Effects of the Invention: The glass of the present invention has a high visible light transmittance, so it does not impair the driver's visibility, and it absorbs infrared rays, improving heating and cooling effects.It also absorbs ultraviolet rays, so it can be used as an interior material for automobiles due to ultraviolet rays. It is particularly useful as window glass for buildings, vehicles, etc. because it reduces the adverse effect on seats, passengers' skin, and the like.

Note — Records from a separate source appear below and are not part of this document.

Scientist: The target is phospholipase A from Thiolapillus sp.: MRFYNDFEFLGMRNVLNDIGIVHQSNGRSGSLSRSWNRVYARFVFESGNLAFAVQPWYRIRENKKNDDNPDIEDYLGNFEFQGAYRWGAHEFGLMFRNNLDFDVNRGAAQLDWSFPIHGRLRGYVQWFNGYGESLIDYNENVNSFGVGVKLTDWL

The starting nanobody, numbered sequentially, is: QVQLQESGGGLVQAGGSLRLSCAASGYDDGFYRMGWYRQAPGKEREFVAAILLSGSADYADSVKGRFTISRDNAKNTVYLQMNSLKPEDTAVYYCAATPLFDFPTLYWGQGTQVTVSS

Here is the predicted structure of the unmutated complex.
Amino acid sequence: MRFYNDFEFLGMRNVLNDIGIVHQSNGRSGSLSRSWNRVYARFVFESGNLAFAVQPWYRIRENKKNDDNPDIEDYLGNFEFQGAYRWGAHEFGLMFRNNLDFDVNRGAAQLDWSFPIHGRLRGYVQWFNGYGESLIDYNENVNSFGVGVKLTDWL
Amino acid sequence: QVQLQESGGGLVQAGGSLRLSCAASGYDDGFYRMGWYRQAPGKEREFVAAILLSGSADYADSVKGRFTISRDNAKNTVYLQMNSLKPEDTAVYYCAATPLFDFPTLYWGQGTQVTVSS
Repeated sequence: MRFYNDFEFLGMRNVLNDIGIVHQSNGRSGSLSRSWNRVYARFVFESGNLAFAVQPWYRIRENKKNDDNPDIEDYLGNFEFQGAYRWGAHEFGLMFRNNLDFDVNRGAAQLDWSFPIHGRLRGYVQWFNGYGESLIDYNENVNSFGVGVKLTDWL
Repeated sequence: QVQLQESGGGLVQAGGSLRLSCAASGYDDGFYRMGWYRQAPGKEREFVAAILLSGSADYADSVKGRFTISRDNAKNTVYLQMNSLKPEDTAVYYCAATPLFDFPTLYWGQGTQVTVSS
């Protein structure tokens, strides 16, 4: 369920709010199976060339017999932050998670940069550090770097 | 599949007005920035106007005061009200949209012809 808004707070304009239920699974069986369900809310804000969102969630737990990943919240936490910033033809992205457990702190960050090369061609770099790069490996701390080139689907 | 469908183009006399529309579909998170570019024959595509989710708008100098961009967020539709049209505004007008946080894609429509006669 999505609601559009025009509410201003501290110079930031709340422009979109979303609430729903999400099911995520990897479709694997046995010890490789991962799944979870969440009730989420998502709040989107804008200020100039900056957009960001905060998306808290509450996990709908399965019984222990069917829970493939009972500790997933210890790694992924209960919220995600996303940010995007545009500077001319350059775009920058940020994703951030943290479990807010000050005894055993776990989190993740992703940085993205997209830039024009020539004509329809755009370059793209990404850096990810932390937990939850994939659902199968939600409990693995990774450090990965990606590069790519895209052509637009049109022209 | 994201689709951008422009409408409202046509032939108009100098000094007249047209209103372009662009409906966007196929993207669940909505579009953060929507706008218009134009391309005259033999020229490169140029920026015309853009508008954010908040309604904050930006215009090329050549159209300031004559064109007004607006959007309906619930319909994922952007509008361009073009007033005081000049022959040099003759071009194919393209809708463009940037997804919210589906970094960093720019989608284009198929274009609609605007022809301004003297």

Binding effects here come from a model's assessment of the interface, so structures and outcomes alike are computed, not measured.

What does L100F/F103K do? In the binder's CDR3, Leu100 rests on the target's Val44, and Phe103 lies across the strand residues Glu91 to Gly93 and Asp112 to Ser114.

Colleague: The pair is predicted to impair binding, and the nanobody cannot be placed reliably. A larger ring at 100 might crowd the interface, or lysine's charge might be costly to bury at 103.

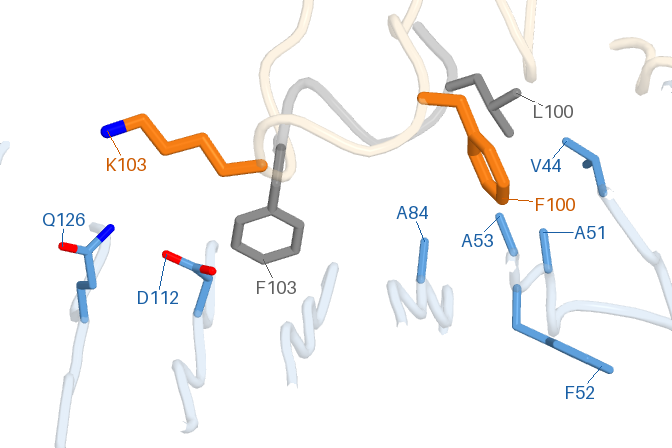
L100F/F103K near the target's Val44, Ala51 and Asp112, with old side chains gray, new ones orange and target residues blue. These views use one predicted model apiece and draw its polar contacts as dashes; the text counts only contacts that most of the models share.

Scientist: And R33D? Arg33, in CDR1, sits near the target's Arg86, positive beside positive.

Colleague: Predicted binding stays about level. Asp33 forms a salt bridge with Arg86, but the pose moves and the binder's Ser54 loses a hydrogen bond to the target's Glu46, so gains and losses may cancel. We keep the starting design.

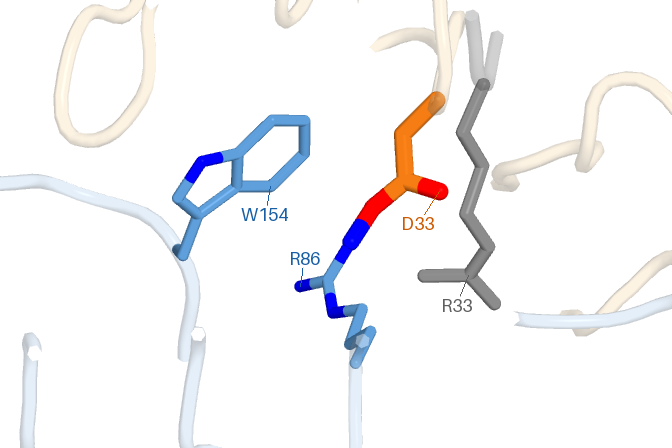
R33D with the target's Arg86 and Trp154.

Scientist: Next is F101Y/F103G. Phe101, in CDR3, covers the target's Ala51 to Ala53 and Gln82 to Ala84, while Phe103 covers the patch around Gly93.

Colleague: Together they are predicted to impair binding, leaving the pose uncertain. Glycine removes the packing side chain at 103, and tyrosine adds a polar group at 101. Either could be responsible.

The infrared/ultraviolet absorbing glass of the present invention also absorbs infrared rays with Fe2+, and absorbs ultraviolet rays with Ce3+ and Ce3+.
4+, while reducing the reducing conditions to a low level so that the proportion of ferrous oxide in the total iron content is 20% to 40% by weight. 530 nm can be easily obtained, and it is also possible to use glauber's salt as a fining agent.Since mirabilite can be used as a fining agent, it is possible to use conventional glass melting equipment, such as float glass, without using special equipment. Manufacturing equipment can be used, and therefore bubble-free glass plates can be manufactured easily, inexpensively, and with high production efficiency.

Claims (1)

[Claims] Claim 1: SiO2 65 to 75 in terms of the following oxide
Weight% Al2O3 0.1-5
Weight% Na2O 10 ~
18 Weight% K2O
0 to 5% by weight CaO
5 to 15% by weight MgO
1 to 6 wt% CeO2
0.1~3.0 wt%Fe2O
3 0.5 ~ 1.2 wt%S
O3 0.05-1.0 wt% TiO2 0-1.0
20-40% by weight of the total iron content consisting essentially of % by weight and expressed as Fe2O3
An infrared/ultraviolet absorbing glass characterized in that ferrous oxide (FeO) is ferrous oxide (FeO).